(Record excerpts begins)

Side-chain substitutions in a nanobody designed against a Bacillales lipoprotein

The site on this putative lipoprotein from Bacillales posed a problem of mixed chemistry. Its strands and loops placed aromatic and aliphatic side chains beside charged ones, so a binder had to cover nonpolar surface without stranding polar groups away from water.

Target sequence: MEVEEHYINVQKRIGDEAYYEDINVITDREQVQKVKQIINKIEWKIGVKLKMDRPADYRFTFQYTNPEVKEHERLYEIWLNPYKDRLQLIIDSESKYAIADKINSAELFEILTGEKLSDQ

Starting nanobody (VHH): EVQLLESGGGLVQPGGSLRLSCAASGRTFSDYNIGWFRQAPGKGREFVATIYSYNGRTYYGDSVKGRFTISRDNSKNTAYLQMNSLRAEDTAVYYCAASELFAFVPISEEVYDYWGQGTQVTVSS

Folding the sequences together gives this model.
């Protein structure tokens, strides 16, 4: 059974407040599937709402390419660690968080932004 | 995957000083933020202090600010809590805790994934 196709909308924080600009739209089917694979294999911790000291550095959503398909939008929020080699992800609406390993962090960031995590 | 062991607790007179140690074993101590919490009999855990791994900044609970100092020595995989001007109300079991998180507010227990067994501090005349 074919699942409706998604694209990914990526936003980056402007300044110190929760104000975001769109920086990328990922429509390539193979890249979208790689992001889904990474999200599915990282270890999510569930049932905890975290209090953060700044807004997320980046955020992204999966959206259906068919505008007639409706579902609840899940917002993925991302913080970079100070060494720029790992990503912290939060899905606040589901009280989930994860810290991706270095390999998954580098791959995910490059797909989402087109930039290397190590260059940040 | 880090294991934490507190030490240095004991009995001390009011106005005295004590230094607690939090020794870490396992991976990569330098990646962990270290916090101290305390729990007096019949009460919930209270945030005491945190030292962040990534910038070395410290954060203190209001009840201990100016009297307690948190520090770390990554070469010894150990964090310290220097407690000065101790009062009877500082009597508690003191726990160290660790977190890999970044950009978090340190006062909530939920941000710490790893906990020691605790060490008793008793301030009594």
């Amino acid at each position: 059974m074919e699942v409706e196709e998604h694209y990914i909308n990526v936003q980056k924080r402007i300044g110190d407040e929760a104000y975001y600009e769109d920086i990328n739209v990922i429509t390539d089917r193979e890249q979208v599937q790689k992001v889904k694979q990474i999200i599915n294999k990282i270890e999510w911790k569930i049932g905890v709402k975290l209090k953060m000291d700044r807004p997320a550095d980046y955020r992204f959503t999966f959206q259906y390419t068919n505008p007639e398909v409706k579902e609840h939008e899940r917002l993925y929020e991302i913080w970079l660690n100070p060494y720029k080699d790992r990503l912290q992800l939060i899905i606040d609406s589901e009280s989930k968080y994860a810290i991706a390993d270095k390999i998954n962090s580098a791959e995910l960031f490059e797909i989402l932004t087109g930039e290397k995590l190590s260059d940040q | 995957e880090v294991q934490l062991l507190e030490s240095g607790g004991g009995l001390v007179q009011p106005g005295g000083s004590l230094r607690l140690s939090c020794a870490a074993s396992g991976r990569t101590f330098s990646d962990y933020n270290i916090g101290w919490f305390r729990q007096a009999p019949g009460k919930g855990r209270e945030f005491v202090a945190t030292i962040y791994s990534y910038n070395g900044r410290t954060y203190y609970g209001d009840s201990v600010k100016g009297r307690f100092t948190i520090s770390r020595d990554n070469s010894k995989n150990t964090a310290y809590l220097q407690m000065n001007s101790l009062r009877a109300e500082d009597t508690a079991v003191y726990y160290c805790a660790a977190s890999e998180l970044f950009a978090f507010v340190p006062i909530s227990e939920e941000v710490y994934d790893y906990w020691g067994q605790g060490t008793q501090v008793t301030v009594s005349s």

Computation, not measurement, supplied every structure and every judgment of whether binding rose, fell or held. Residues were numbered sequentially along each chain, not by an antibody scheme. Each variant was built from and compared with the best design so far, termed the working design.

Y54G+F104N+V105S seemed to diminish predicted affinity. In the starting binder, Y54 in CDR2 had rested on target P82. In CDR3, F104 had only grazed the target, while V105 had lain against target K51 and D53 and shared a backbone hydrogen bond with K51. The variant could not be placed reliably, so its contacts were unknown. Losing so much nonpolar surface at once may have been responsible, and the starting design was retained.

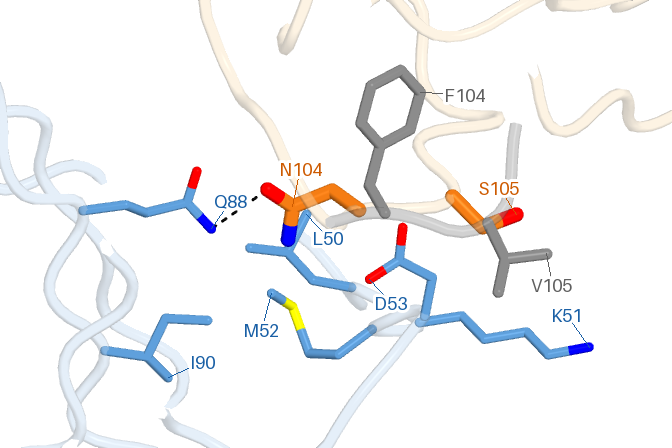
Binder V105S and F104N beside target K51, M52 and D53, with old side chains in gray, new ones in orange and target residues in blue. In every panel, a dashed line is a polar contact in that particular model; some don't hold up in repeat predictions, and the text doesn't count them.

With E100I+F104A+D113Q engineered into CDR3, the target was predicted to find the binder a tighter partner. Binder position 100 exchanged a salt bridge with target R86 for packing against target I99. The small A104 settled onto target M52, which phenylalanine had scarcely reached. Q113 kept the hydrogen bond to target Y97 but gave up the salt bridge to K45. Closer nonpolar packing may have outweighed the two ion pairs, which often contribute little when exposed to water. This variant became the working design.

(Record excerpts ends)

■ What to produce
Write out word for word the lines above that run from the one with "Y54G+F104N+V105S seemed to" to the one with "Binder V105S and". Include both end lines; exclude the images.

■ Task solution
Y54G+F104N+V105S seemed to diminish predicted affinity. In the starting binder, Y54 in CDR2 had rested on target P82. In CDR3, F104 had only grazed the target, while V105 had lain against target K51 and D53 and shared a backbone hydrogen bond with K51. The variant could not be placed reliably, so its contacts were unknown. Losing so much nonpolar surface at once may have been responsible, and the starting design was retained.

Binder V105S and F104N beside target K51, M52 and D53, with old side chains in gray, new ones in orange and target residues in blue. In every panel, a dashed line is a polar contact in that particular model; some don't hold up in repeat predictions, and the text doesn't count them.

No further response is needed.